Marianne Flotron ist Künstlerin und stellt international aus. Für ihre Arbeiten erhielt sie u.a. 2003, 2007 sowie 2009 den Swiss Art Award, zudem wird ihre Arbeit vom Niederländischen Mondriaan Fonds unterstützt. Sie lebt und arbeitet in Amsterdam.Marianne Flotron: Ich denke, dass sich die Mehrheit der in Europa Arbeitenden in einem Büro aufhält. Viele verbringen wohl mehr Zeit und Gedanken in der Umgebung des Unternehmens als in der Familie oder der Politik. Weil ich mich dafür interessiere, wie Systeme und Umgebungen Menschen beeinflussen, ist das Büro bzw. das Unternehmen für mich wichtig. Logischerweise hat das, was in den Unternehmen geschieht – d.h. Gepflogenheiten, Umgangsformen, Freiheiten, Möglichkeiten oder Unmöglichkeiten etc. – mehr Einfluss auf die Gedankenwelt, oder besser: auf die Verhaltenswelt der Menschen, als das Umfeld der Politik. Und diese Gepflogenheiten können sehr variabel mit anderen Umgebungen in Beziehung treten und z.T. sogar ideologisch miteinander in Konflikt geraten. Um nur ein Beispiel zu nennen: In der Politik wird idealerweise diskutiert, im Unternehmen hingegen idealerweise akzeptiert. Könnte das nicht einer der Gründe sein, warum wir die Wirtschaft als allumfassende Macht akzeptieren?
Das ist ein wichtiger Punkt. Unser Alltagsverhalten und unser politisches Bewusstsein werden wesentlich durch Verhaltenskonditionierung „im Büro“ bestimmt. In der Arbeitswelt werden wir sozusagen auf Opportunismus getrimmt. Vielleicht könnten wir das anhand einer deiner Arbeiten vertiefen? 2011 bist du mit Theaterleuten in ein Unternehmen gegangen, um mit den Angestellten ein Stück über ihre Arbeit zu machen. Wie hat das funktioniert?

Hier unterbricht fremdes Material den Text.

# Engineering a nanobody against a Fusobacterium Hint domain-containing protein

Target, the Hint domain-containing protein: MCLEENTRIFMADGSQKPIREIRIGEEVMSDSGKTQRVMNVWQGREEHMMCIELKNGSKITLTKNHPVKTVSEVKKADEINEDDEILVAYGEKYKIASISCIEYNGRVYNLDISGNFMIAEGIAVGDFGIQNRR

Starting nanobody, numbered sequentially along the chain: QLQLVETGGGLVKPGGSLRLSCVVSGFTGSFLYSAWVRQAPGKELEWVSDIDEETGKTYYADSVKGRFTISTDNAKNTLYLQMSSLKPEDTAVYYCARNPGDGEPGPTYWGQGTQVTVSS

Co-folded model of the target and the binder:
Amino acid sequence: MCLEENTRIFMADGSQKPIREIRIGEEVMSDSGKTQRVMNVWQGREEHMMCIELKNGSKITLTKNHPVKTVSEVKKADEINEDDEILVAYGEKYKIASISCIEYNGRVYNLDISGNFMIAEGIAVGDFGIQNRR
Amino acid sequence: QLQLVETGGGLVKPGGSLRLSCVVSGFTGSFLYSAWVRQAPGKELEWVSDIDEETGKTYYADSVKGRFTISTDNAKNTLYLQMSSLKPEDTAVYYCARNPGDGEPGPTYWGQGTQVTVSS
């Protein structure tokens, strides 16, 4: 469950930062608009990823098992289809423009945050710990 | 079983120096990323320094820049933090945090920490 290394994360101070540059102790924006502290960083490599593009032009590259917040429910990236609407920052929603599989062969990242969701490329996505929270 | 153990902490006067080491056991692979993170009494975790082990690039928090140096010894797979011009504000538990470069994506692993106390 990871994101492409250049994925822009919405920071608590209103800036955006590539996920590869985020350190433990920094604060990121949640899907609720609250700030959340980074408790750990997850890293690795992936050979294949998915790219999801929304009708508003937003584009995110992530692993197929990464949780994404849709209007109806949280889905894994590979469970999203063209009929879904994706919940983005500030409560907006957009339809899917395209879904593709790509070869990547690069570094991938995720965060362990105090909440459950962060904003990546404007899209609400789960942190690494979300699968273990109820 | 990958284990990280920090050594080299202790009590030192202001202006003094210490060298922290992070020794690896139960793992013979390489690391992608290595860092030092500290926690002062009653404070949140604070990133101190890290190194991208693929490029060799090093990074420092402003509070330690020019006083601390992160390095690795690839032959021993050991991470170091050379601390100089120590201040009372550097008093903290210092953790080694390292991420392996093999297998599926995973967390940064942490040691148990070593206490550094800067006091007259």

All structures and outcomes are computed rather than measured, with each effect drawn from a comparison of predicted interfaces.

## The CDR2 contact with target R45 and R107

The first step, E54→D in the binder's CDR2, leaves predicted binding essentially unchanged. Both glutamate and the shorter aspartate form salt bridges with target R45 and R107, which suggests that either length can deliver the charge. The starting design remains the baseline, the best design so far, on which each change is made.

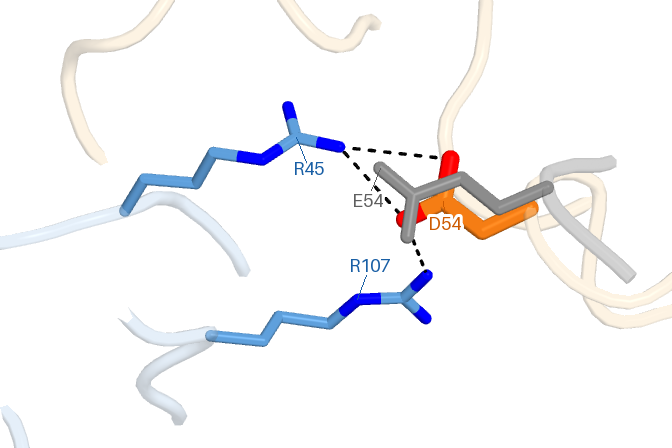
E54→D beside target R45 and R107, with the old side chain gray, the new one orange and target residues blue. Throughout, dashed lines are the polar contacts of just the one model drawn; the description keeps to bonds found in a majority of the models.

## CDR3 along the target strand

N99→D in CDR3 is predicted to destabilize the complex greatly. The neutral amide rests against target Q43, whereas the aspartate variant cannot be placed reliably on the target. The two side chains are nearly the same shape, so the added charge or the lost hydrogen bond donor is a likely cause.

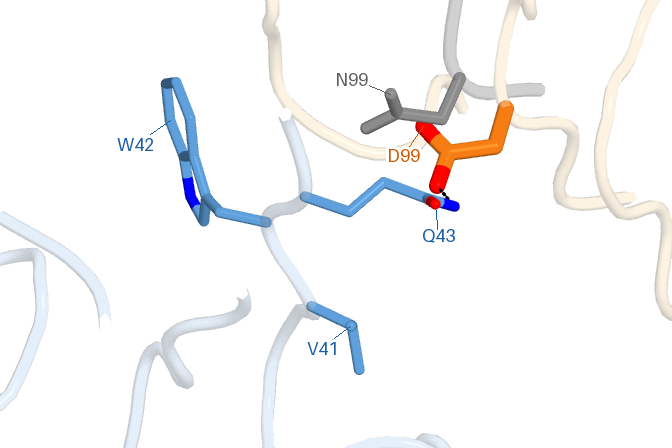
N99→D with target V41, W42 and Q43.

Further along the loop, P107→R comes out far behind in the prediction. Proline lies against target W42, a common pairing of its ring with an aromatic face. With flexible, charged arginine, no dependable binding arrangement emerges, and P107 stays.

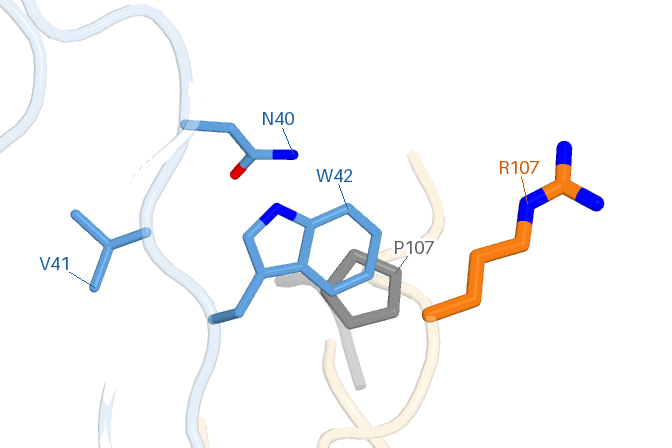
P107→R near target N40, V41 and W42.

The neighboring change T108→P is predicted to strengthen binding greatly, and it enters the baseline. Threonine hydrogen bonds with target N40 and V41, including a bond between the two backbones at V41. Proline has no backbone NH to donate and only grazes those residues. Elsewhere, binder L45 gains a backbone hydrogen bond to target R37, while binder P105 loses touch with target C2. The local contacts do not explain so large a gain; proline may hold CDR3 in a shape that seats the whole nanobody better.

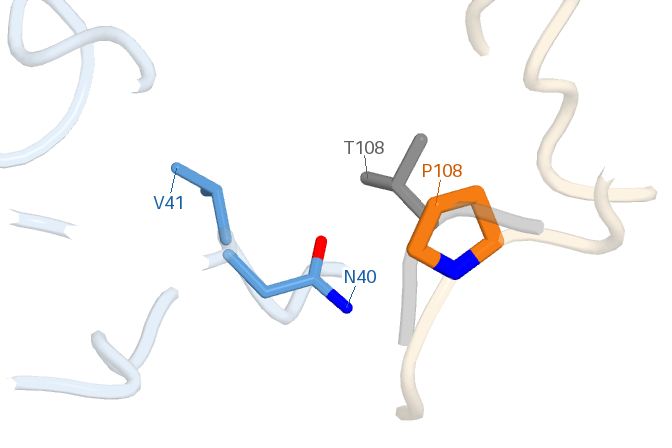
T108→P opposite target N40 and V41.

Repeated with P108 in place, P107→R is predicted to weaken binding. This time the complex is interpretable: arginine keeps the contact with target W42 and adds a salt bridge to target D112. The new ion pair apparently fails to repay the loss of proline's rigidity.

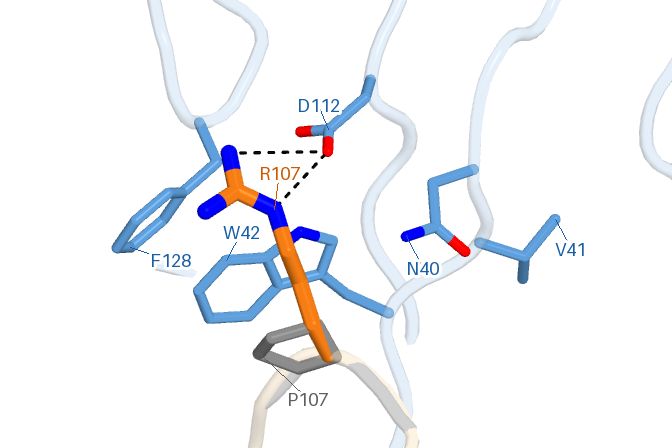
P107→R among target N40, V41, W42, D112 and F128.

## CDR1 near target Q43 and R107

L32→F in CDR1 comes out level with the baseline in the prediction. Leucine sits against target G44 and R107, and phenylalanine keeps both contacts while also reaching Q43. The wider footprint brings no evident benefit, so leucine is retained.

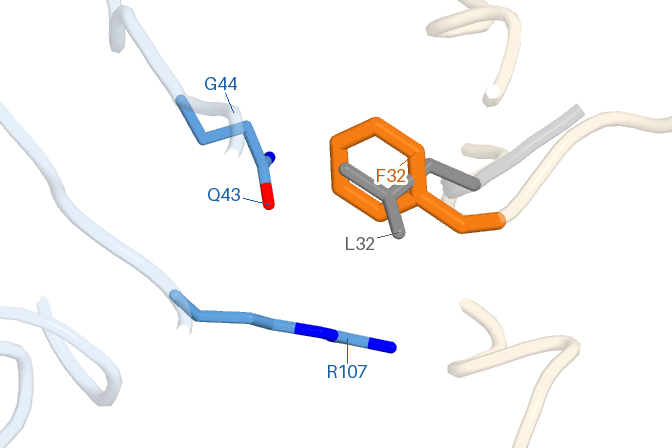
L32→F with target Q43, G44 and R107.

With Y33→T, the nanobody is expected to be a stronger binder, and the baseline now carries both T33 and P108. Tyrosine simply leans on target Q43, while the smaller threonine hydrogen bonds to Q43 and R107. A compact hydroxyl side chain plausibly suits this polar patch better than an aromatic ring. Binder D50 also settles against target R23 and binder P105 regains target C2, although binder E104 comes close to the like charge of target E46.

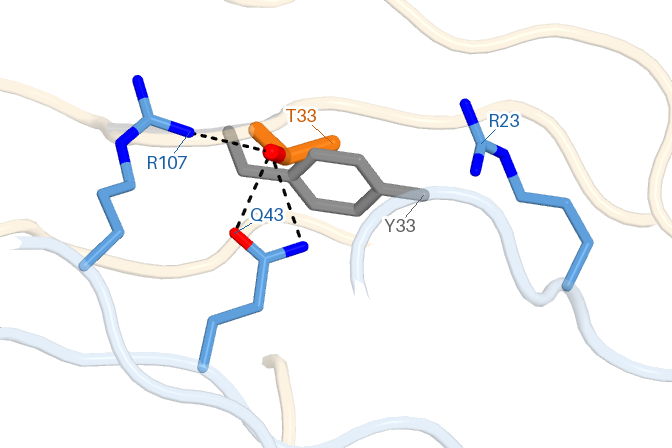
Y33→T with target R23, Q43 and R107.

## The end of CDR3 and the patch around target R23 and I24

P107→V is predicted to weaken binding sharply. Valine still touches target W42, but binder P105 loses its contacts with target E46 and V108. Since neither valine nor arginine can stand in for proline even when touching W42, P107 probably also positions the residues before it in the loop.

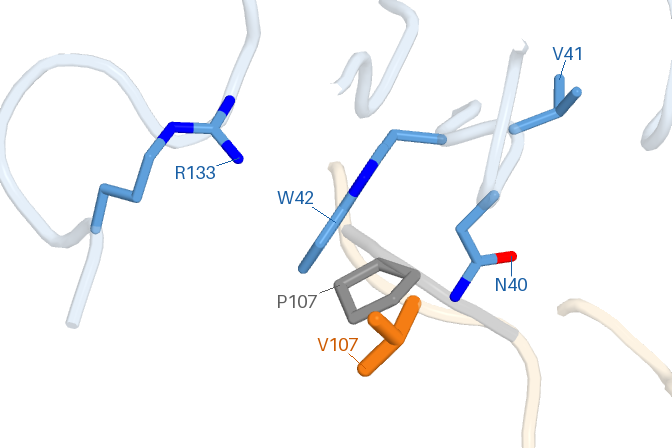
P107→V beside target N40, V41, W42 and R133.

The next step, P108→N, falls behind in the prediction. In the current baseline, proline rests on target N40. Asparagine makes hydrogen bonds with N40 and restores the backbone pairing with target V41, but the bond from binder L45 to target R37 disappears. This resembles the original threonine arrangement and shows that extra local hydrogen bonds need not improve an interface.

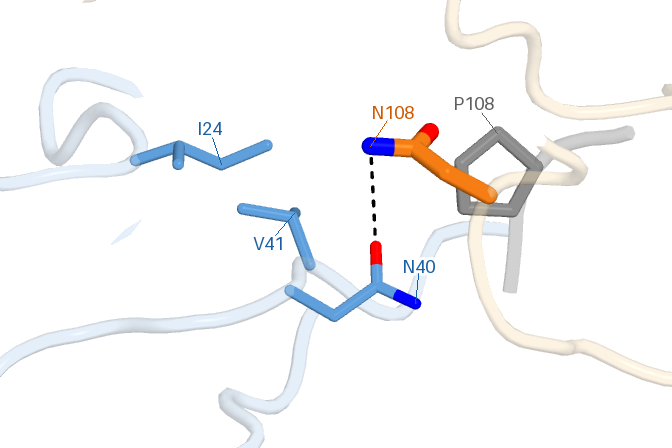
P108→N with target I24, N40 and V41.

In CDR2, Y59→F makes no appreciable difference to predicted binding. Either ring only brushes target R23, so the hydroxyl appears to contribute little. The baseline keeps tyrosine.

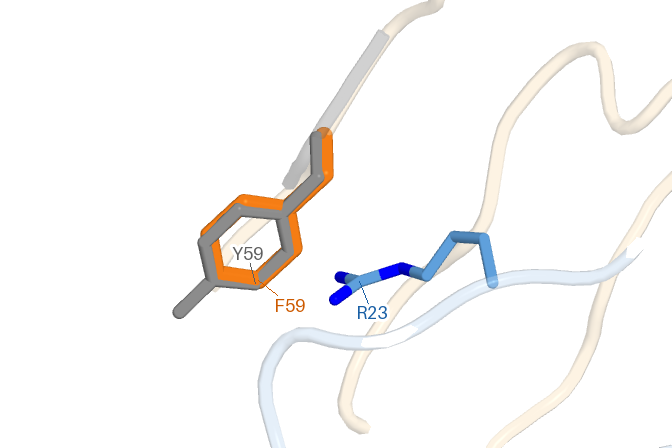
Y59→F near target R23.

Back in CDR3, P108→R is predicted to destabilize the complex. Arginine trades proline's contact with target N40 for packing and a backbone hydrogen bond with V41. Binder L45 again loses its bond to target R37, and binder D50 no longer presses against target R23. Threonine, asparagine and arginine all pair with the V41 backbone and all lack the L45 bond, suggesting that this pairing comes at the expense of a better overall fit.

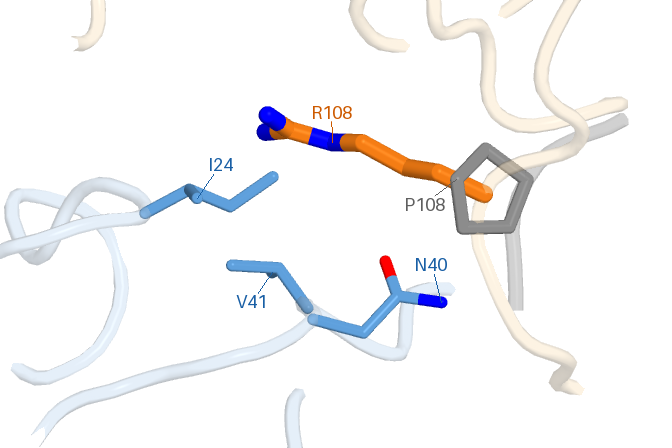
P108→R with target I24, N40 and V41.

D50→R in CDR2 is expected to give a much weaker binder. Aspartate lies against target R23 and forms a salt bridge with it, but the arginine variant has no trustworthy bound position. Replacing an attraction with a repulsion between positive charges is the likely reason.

Für die Arbeit Work ging ich mit der Technik des Theaters der Unterdrückten (Theatre of the Oppressed) in ein Holländisches Versicherungsunternehmen. Das Theater der Unterdrückten wurde von Augusto Boal konzipiert, um zum einen auf Unterdrückung aufmerksam zu machen, aber vor allem auch um Mittel mitzugeben, die der Unterdrückung entgegenwirken und Widerstand ermöglichen. Es ist in den 1960er Jahren unter der Militärdiktatur in Brasilien entstanden.

Videostill aus Marianne Flotrons Arbeit „Work“ – „The Play“ (2011) (WORK ist produziert von der Kunsthalle Bern and Philippe Pirotte, unterstützt vom Mondriaan Foundation Amsterdam, Carola und Guenther Ertle- Ketterer Bern, Rijksakademie van beeldende kunsten, Amsterdam.)
Das Theater der Unterdrückten versucht normalerweise, politisch Unterdrückten die Praktiken ihrer Konditionierung und Disziplinierung bewusst zu machen. In deiner Arbeit „Work“, die man gerade in Zürich an der Manifesta sehen kann, trifft das Theater der Unterdrückten auf Büroangestellte in einer demokratischen Gesellschaft…
Der Arbeit liegt derselbe Gedanke zugrunde, den wir eingangs besprochen haben: In Europa definieren wir uns mehrheitlich über die Arbeit. Somit definieren wir uns eigentlich nicht durch ein demokratisches System, sondern durch ein äußerst kosteneffizientes und undemokratisches System. Ich wollte mit dieser Arbeit den Gedanken einer Demokratisierung der Arbeitswelt anstoßen, aber vor allem auch aufzeigen, inwiefern die kapitalistische Ökonomie Verhaltens- und Denkweisen der Mitarbeiter beeinflusst. In Europa befassen sich die Gruppen des Theaters der Unterdrückten sonst vor allem mit Menschen, die schlecht mit unserem System klarkommen wie z.B. Obdachlose oder schwer erziehbare Kinder. Meine Kritik daran ist, dass es oft darum geht, diese Menschen dann wieder an ein System anzupassen. Mir ging es eher darum, das System selbst zu betrachten. Wie soll ein System aussehen, an das wir die Obdachlosen anpassen wollen?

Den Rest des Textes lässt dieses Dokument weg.